## [Problem to solve]
Scan the data below and report how many lines include the word "that". Nothing else is wanted.

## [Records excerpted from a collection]

***

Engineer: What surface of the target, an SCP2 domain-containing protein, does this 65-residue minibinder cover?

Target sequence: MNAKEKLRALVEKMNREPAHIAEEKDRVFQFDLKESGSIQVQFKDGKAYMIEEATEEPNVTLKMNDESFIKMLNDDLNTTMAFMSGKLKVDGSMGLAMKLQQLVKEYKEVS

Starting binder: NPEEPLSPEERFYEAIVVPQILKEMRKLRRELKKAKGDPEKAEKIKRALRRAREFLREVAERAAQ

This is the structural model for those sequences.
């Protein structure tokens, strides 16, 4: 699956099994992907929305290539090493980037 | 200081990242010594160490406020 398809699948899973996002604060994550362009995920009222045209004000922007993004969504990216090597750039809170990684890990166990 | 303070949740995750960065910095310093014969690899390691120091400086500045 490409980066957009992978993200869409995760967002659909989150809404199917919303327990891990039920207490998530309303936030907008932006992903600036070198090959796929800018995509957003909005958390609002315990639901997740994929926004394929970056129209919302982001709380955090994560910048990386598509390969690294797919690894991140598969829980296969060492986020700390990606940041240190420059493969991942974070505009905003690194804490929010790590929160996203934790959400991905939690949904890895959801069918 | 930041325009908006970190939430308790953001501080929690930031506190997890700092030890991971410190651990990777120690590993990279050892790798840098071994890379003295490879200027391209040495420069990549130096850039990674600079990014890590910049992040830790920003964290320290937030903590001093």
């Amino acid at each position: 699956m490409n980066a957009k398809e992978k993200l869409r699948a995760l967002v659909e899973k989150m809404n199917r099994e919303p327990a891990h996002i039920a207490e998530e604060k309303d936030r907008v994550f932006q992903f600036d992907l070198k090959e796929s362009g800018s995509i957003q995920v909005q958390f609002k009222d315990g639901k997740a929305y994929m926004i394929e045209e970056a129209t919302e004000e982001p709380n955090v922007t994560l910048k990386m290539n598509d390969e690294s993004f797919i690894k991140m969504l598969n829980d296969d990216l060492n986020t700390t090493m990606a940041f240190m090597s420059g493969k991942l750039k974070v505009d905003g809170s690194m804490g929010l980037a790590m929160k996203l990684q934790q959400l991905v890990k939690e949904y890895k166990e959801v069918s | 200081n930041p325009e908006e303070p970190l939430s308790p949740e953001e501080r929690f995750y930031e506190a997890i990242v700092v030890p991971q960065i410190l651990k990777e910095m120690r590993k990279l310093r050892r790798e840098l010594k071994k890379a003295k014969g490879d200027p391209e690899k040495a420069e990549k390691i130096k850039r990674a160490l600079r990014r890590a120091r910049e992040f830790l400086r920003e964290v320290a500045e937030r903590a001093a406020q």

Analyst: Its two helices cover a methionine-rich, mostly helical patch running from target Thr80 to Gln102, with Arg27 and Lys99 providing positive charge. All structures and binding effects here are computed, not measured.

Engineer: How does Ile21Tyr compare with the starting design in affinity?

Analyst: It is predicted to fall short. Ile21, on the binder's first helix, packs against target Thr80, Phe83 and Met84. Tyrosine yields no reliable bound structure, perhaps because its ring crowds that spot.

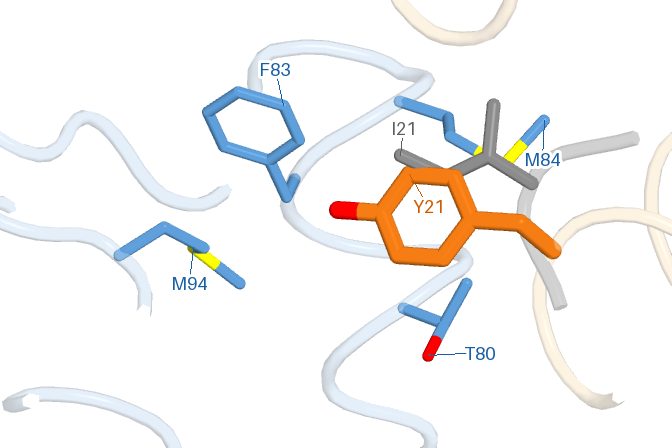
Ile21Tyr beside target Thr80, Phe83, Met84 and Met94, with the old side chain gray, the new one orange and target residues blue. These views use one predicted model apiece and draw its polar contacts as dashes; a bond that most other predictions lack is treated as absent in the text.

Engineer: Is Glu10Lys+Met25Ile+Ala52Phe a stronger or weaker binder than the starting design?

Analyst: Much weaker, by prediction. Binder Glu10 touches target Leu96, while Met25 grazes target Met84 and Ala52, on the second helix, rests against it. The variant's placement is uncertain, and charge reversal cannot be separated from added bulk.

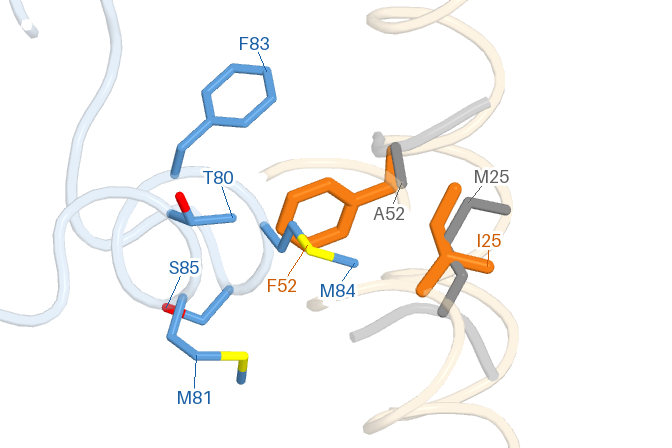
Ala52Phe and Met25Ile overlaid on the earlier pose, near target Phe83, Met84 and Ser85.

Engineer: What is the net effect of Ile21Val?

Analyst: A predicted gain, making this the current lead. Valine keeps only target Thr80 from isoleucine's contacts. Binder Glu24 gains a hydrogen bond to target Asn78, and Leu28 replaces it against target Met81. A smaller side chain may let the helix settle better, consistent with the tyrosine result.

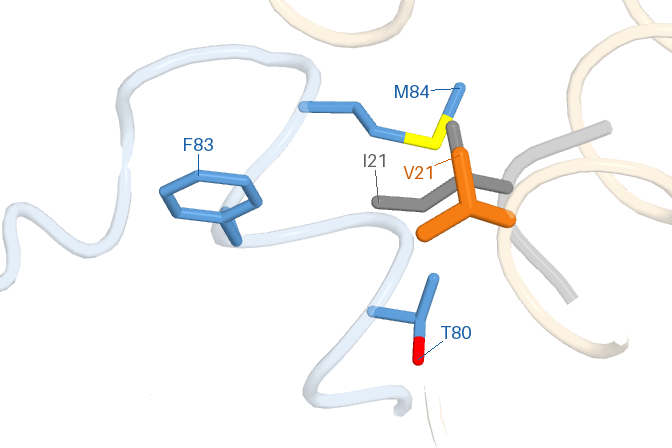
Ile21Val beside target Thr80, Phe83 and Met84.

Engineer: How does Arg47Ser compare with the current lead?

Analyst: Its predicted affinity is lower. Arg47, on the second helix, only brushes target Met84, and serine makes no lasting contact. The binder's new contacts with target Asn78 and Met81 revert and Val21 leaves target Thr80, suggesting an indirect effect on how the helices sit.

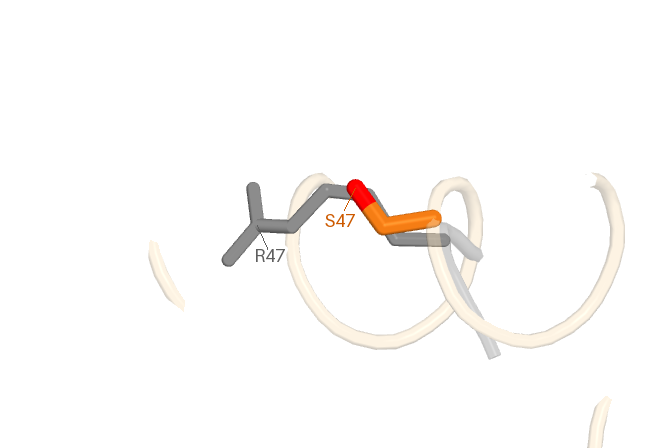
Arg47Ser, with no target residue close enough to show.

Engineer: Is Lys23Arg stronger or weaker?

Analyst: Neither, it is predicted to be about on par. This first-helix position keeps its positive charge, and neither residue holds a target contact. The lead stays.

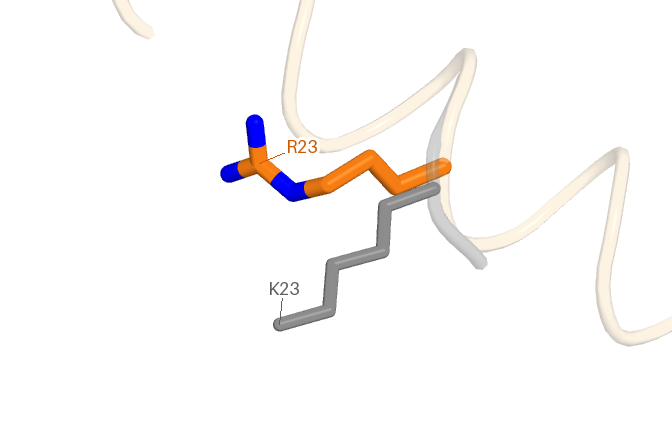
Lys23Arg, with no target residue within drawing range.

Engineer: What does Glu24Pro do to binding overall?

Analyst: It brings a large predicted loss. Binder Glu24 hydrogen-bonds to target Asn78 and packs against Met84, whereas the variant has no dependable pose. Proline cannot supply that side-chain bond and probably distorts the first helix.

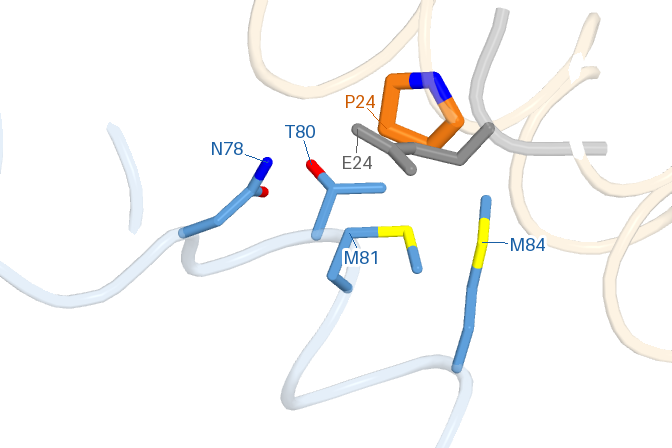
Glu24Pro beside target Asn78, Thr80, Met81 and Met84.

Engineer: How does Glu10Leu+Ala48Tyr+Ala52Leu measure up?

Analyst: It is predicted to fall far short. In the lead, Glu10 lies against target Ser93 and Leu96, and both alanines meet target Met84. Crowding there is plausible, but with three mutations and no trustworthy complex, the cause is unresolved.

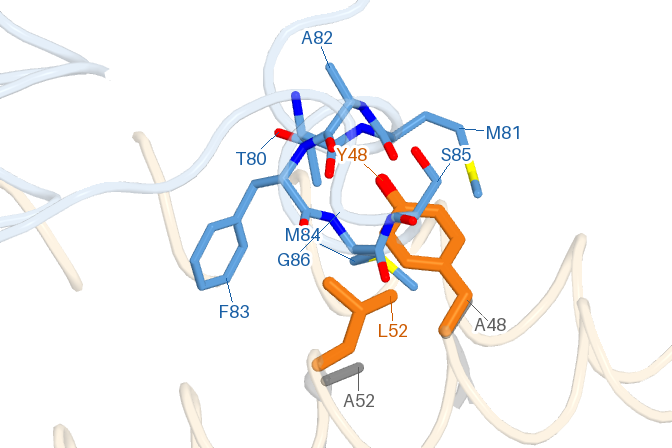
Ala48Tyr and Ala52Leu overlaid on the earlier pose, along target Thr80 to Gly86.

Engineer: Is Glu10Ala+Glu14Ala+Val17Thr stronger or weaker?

***

## [Task response]
3